# Task objective
Read the lines below and count those that have the word "Amino". Respond with the number only.

+--

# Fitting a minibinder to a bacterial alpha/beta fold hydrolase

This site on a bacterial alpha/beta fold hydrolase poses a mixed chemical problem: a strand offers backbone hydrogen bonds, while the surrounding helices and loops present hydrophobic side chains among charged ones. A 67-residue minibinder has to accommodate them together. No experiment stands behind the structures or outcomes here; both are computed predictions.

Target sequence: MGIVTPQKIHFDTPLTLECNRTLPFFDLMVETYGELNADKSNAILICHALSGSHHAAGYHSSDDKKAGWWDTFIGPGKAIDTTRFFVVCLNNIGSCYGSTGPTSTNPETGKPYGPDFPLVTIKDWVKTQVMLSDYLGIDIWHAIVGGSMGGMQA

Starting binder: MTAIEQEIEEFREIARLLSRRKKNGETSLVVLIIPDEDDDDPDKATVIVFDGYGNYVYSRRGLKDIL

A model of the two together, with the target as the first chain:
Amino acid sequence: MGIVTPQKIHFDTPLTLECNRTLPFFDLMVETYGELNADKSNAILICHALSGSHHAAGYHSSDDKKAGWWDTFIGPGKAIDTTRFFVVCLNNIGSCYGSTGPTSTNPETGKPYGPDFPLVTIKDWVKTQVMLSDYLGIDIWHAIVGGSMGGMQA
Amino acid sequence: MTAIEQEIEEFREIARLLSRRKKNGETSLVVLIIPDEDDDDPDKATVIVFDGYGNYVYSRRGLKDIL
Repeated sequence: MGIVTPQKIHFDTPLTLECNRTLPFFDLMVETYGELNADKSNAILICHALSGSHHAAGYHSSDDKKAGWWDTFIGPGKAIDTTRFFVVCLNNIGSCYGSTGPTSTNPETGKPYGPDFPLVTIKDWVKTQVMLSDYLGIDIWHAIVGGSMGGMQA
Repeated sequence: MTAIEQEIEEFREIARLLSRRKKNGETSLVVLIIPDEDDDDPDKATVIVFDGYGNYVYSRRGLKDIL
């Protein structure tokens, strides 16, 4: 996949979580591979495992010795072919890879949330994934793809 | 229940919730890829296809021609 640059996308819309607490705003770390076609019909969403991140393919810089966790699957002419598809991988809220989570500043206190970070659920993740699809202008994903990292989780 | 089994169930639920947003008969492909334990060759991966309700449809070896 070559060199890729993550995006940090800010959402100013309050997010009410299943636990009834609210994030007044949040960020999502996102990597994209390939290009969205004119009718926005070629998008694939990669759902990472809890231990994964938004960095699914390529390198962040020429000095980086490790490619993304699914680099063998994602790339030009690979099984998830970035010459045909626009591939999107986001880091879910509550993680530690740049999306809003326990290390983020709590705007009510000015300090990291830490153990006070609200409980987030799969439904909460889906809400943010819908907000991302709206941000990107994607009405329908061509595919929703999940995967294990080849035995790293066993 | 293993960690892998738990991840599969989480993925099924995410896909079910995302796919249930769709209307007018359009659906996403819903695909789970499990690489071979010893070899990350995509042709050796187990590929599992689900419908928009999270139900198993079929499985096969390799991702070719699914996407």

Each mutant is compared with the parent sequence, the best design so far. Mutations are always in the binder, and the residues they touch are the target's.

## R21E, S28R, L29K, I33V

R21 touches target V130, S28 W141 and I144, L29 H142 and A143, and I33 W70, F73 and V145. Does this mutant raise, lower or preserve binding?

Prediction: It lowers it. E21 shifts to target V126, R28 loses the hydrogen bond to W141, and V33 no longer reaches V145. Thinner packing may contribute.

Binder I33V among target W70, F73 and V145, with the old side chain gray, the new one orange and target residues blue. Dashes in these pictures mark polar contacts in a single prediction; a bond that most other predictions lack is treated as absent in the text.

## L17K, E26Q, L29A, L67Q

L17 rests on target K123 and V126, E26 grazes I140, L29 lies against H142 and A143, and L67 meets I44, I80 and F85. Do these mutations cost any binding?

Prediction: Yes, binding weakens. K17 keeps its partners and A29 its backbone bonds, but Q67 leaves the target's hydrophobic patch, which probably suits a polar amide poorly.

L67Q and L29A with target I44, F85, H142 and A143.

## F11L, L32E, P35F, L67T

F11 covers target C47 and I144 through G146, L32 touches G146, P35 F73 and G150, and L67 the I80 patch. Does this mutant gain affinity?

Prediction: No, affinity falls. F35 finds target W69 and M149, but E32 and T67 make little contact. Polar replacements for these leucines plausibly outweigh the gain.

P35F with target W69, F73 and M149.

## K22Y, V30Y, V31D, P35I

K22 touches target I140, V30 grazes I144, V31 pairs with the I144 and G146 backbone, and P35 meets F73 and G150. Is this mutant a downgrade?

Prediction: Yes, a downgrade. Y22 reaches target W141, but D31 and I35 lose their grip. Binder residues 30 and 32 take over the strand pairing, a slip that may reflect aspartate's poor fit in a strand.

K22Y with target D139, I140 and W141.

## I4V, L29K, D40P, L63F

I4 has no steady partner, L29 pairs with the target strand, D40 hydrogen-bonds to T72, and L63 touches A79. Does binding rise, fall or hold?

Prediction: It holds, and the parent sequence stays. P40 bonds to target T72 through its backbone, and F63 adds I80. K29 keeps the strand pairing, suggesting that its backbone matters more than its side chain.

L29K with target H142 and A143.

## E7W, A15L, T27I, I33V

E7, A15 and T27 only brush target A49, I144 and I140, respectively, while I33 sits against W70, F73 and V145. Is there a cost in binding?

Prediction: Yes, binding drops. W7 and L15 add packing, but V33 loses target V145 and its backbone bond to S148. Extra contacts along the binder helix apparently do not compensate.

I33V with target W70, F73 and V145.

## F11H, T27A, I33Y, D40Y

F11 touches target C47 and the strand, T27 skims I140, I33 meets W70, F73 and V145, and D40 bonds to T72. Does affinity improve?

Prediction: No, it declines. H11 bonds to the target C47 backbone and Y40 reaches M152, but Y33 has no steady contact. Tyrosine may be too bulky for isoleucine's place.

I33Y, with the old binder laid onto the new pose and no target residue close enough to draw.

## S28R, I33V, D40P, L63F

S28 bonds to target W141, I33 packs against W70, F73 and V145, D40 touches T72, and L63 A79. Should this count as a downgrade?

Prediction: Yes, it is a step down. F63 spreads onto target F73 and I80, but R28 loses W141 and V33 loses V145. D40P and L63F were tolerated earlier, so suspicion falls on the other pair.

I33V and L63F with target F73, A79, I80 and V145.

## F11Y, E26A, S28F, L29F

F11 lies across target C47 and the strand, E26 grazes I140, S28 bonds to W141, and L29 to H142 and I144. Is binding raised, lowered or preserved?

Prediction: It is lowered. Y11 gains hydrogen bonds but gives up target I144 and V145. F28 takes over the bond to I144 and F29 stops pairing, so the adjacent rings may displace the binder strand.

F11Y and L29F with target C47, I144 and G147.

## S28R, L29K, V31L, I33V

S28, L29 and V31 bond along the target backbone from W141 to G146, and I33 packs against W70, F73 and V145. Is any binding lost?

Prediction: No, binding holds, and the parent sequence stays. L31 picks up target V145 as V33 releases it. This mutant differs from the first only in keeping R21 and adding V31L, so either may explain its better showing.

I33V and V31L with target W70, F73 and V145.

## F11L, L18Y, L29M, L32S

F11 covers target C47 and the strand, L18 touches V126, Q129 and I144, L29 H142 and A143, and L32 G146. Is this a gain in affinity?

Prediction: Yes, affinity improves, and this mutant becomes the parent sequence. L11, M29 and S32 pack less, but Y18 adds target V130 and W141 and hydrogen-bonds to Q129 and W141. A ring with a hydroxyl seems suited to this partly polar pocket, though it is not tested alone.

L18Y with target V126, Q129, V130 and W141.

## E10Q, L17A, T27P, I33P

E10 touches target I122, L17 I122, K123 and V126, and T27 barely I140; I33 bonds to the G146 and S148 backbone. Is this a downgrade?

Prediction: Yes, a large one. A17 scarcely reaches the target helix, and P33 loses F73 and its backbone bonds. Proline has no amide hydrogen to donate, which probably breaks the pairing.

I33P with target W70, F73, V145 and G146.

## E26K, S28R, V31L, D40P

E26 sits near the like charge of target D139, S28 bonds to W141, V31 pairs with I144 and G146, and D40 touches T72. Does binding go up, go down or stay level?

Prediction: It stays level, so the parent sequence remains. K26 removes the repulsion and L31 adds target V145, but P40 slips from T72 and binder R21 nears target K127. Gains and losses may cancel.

+--

# Answer area
2